At one point, during a nurse hand-off, it was mentioned that our friend had cirrhosis, from alcoholism. I felt it important to speak up and note that yes, alcoholism, but that he’d been sober for 30 years. The “cunning, baffling and powerful” of this disease is that it sometimes gets us long after the drinking is done. Our friend had a good, long life in recovery.

So I'm thinking, today, about life on life’s terms – the highs and the lows and everything in between.  Contrary to what the old timers used to say, there are big deals, though even the little deals can trigger my emotional roller coaster.  We switched out our big Christmas tree for a table model this week, which means the opportunity to trim down the holiday decor. But, it isn't just "holiday decor." It is memories of the Christmas spent with friends in Florida when it was so cold, lizards froze on the sidewalks. It is the favorite pink glass ornament that Mom always let me put on the tree as a kid. It is ornaments given as gifts, and purchased on various vacations, some from childhood and some from Mom's tree. I'm feeling both efficient and melancholy as I look at what to keep and what to give away.

I'm thinking of that duality, the ability to hold seemingly opposing emotions - sad and happy, relieved and grieving, excitement and fear. It took a long time for me to be able to move beyond black & white, good/bad thinking to "this, and..."  With time (step work, good sponsorship, therapy) I’ve been able to understand that I did bad things, but am not a bad person. My father was more than “the alcoholic” in my childhood. Bad things do happen to good people (an excellent little book, by the way – by Harold Kushner) and people that I love do die. I understand that “happy, joyous and free” is not an everyday high, but a state of mind. I understand that it is possible for fear and hope to coexist. I can anticipate missing friends who are moving, and be excited for their adventure. I can love my job and be ready to quit. 

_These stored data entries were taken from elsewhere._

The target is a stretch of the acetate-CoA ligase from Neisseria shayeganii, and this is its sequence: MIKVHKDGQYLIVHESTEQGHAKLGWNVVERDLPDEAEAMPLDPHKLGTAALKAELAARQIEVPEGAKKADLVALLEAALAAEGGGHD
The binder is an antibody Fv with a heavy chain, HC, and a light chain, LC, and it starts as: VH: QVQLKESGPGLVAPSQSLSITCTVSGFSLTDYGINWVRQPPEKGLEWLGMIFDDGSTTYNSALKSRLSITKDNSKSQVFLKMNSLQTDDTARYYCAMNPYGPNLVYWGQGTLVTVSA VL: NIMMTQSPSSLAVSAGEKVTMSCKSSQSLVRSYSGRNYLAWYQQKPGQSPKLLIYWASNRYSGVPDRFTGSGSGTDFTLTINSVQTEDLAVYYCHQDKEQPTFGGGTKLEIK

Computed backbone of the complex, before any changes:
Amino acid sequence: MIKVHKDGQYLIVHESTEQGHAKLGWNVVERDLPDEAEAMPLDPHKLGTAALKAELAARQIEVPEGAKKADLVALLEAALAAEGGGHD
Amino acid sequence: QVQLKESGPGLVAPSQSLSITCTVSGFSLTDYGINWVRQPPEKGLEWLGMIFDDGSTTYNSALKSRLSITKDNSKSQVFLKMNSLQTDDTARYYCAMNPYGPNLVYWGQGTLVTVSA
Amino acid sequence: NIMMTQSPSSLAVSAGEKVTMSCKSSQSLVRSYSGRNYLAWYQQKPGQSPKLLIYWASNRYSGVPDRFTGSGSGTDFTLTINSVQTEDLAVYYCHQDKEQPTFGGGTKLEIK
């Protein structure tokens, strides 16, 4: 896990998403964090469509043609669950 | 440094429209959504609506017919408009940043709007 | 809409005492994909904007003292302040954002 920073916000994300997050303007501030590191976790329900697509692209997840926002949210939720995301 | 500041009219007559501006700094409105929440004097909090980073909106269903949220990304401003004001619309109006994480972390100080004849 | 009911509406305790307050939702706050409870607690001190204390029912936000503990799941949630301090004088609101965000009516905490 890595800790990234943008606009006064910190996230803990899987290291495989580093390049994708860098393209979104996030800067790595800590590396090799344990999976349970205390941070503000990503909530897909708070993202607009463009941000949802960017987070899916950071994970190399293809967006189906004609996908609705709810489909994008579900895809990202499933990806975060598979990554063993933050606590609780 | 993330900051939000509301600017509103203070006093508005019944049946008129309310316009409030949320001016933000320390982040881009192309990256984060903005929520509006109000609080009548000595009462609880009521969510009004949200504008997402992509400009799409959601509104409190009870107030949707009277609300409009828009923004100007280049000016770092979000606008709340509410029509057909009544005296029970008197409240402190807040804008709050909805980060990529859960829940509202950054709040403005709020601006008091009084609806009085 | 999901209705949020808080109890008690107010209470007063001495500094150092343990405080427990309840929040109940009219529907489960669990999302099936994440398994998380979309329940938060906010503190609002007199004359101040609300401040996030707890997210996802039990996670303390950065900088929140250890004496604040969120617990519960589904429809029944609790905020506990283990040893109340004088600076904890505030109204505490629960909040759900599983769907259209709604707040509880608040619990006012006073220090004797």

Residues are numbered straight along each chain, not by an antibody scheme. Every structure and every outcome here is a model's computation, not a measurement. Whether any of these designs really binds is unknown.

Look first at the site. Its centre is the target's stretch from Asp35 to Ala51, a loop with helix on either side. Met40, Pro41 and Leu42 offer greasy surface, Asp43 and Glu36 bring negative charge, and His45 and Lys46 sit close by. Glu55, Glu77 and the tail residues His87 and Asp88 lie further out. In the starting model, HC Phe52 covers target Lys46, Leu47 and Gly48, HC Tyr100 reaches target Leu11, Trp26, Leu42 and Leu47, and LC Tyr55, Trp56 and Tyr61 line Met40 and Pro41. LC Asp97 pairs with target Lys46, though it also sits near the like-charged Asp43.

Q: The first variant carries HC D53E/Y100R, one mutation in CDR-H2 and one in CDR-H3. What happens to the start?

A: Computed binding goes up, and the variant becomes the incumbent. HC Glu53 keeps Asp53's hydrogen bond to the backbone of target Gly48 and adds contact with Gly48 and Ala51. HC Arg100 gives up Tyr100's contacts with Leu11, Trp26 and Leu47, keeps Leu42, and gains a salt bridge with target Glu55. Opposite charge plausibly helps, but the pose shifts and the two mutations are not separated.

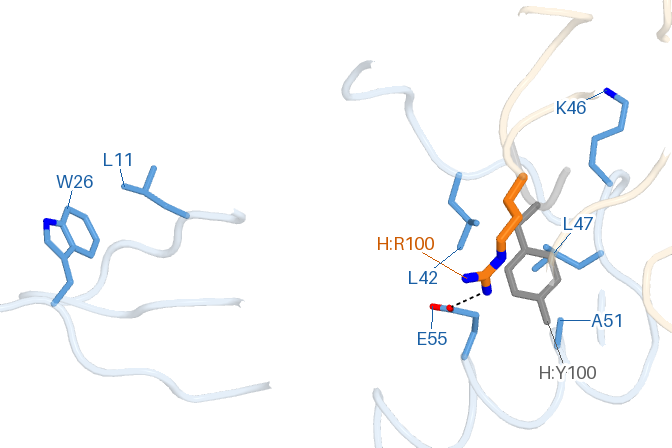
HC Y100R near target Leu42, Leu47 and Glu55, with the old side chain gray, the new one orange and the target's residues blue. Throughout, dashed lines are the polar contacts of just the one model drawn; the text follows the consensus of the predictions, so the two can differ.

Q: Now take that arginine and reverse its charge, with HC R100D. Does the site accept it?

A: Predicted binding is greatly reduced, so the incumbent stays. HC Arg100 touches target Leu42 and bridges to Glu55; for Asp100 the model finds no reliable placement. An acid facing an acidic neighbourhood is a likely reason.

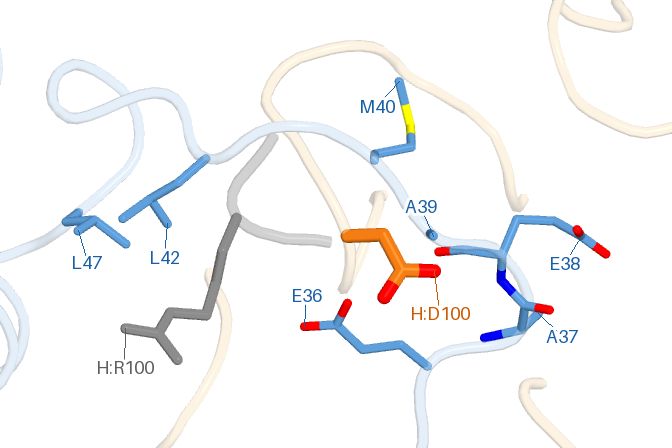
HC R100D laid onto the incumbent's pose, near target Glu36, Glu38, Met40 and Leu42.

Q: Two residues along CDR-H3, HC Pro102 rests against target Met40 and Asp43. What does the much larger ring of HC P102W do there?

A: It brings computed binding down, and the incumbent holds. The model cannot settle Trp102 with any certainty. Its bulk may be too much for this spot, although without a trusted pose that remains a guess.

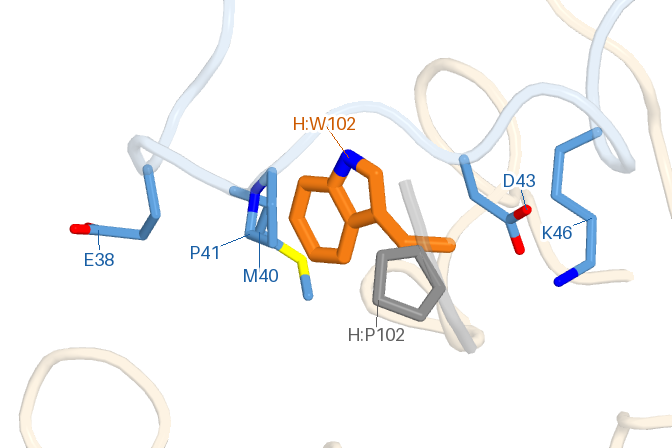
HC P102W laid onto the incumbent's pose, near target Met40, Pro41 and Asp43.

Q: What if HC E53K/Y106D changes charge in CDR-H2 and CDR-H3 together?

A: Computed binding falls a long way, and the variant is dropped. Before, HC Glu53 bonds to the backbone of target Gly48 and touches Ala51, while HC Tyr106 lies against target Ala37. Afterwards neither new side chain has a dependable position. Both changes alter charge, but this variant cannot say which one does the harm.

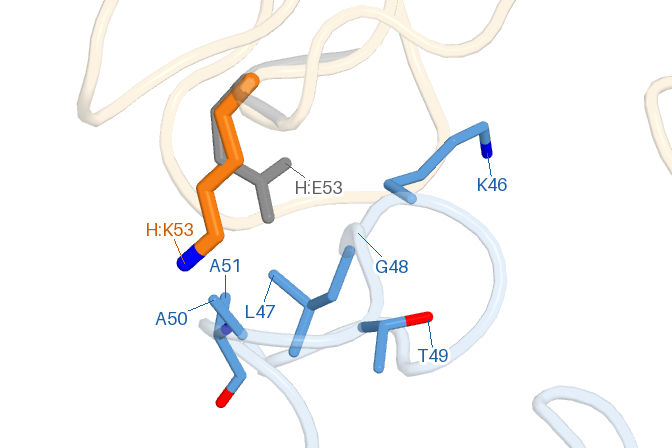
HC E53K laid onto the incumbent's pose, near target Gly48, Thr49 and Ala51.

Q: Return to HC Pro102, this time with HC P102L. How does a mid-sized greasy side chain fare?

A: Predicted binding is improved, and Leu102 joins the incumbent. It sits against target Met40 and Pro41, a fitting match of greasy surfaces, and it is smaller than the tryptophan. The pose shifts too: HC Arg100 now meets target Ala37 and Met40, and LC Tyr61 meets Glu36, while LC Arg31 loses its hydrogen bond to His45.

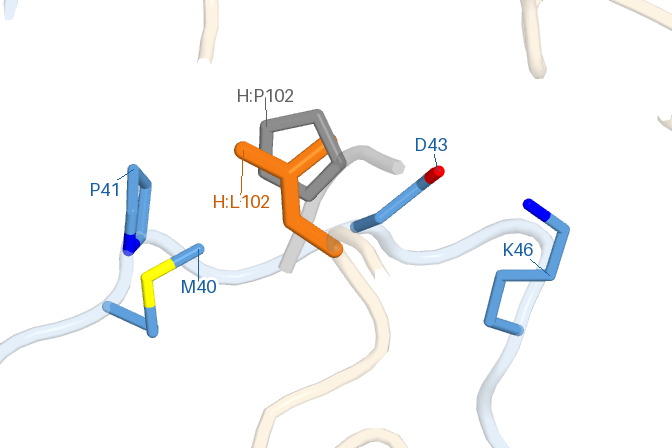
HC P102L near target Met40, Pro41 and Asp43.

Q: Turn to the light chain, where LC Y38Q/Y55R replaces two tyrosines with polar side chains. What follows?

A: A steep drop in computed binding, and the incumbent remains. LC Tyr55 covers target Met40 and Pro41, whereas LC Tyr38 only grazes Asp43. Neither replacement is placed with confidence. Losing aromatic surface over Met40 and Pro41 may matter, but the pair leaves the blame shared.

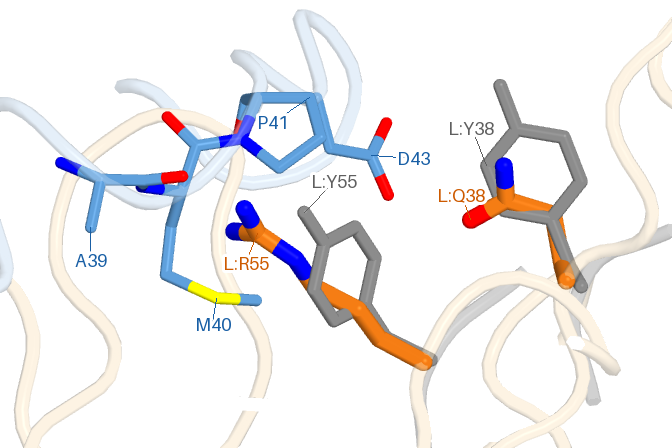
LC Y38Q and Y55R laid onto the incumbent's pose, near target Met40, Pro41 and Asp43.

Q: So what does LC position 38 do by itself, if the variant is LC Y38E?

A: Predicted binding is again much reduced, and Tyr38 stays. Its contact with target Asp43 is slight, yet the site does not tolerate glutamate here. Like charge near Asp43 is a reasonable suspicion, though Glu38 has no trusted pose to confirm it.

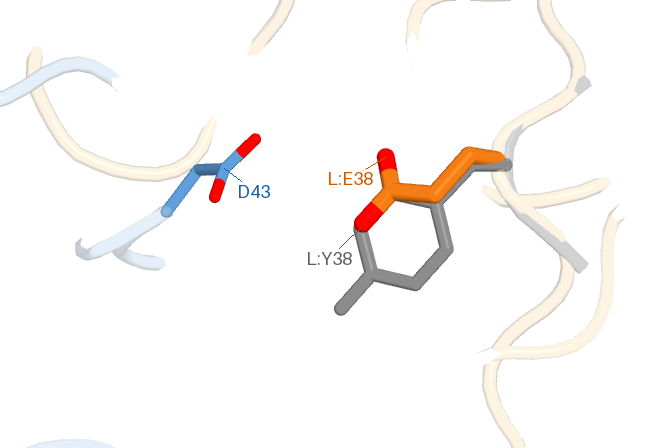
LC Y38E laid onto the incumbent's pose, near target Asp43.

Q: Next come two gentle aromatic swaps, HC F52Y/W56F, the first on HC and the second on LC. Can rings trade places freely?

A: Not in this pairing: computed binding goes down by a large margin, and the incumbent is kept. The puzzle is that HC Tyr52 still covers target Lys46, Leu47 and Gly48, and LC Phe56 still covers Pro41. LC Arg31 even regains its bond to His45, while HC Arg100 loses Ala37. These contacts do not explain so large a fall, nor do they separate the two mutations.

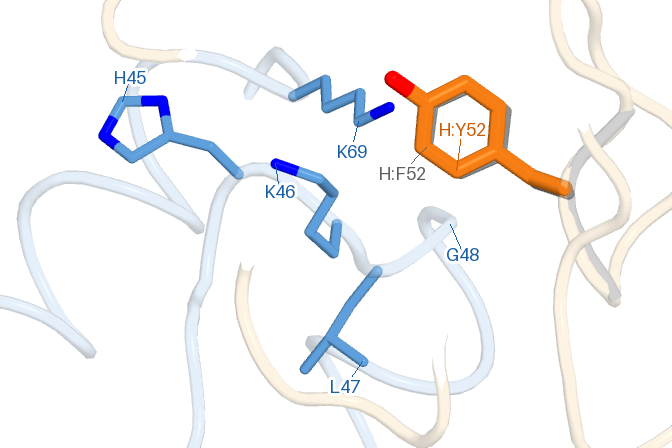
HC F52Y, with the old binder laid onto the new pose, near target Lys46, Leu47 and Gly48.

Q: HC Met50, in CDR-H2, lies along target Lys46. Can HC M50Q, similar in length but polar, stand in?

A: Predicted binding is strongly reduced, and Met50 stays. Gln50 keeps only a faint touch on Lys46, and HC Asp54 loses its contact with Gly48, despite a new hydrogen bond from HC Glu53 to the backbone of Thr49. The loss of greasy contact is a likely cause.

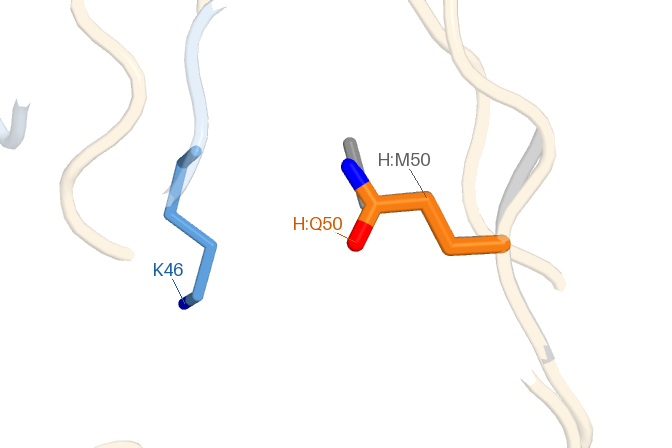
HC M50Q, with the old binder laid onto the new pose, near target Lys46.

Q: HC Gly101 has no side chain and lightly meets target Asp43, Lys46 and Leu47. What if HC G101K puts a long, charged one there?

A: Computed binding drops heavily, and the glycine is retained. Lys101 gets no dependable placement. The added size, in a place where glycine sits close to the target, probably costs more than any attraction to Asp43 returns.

This time of year lends itself to reflection on the year passing by and that yet to come, especially as I feel the shock and sadness of these most recent losses. A friend asked, "What is going on?!" when I told her of another friend who is currently in the hospital with kidney failure. I think what is going on is that we are getting old. As much as I don't feel what I think 64 should feel like, I am an old person. I am an old person who has been fortunate enough to have loved and lost and loved again. I am an old person who has been blessed with close friendships, and many more acquaintances of the meeting variety.  Honoring those who have moved on while allowing my sometimes mixed emotions is an aspect of maturity that I'm just beginning to get on a deep, soul level.

Even as I do my best to detach from the busyness this month, I'm unable to avoid traffic that grows exponentially each week, overcrowded parking lots and busy stores. How do you carve out a quiet moment to appreciate the connections that make this time of year special? What are some of the dueling emotions that you're feeling, and are you at peace with the whole package of your humanness?